It happens everywhere... films, books, clothes, music, and even computer games. When someone comes up with a successful idea, everyone else rips it off. Never mind! So long as the punters enjoy the results, does it really matter that Klax is a thinly-disguised imitation of Tetris? I don't think so, M. Poirot.
The concept, as marketing people like to call it, is simple. Different coloured tiles approach you, not tumbling through the air, but along a rolling conveyor belt. Your task is to move your catcher left and right, catch the tiles and flip them into one of five bins, in order to create Klaxes. A Klax is a row of three tiles of the same colour, either vertically, horizontally or diagonally. Once a Klax is made, the tiles disappear, and those above them tumble down. If you're very clever (or lucky) this will create further Klaxes, and the chain reaction will score you many tens of points, as Patrick Moore would say. But if the drop meter shows that you have missed more tiles than you are allowed, or if your bins fill up - each one can hold up to five tiles - you're finished, laddie.
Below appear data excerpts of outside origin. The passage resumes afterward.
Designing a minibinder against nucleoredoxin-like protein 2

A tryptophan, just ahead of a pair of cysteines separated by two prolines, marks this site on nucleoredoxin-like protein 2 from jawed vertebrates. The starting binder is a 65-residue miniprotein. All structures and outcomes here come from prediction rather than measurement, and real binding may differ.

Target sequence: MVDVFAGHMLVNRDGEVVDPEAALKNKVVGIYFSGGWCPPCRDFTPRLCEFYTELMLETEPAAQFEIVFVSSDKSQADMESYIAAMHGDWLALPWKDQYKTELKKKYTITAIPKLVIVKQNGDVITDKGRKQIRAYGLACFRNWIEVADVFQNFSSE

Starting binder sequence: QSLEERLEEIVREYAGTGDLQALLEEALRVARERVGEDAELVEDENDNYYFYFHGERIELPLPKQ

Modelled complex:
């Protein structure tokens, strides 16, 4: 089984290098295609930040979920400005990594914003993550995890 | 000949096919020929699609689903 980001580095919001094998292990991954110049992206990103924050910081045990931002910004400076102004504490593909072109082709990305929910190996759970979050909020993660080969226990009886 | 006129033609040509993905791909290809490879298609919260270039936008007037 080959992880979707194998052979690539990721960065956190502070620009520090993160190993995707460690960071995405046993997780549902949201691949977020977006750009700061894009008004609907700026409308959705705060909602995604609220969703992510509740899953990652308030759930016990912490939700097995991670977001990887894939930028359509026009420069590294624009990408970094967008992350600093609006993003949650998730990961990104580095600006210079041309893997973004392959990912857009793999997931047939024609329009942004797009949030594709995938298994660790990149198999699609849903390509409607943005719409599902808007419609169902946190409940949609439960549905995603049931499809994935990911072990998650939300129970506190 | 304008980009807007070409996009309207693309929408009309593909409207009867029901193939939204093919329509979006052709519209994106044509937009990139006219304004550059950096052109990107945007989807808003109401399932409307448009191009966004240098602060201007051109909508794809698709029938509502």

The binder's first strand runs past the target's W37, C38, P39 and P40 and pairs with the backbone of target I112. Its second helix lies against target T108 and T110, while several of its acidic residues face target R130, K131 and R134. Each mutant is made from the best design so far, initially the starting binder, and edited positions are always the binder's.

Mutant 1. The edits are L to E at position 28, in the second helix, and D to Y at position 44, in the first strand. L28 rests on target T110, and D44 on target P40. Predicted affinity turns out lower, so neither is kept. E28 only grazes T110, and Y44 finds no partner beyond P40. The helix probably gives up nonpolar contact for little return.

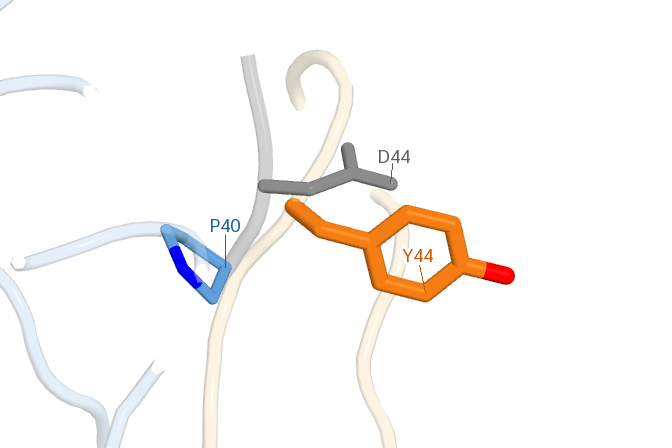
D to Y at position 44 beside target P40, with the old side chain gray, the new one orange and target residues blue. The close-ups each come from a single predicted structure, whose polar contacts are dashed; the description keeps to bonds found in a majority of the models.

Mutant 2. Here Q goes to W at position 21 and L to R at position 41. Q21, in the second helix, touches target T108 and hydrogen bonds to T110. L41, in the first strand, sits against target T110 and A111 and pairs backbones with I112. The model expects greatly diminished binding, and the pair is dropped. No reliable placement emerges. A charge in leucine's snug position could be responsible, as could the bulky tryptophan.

But it can't be that simple, you cry! No. It ain't. For a start there are Wild Tiles which change colour as they move, and can become part of more than one Klax of different colours, so they're worth a bundle. Then there's the Speed-up option which allows you to make the conveyor belt run faster, and the Throw Option which lets you fling a tile back onto the belt.
The game is divided into Waves, and each Wave has its own rules; for instance, insisting that you survive a certain number of tiles, or getting a particular number of diagonal Klaxes - diagonal ones, by the way, score more than horizontal or vertical ones because they're harder to get.
Reviewer: Chris Jenkins
Okay, okay. So it's a bit like Tetris, but it's still great fun!
And it's all over! At the end of the level (or each unsuccessful attempt) your extras are totalled.
Level complete! You've got all your required Klaxes and it's onto the next sheet.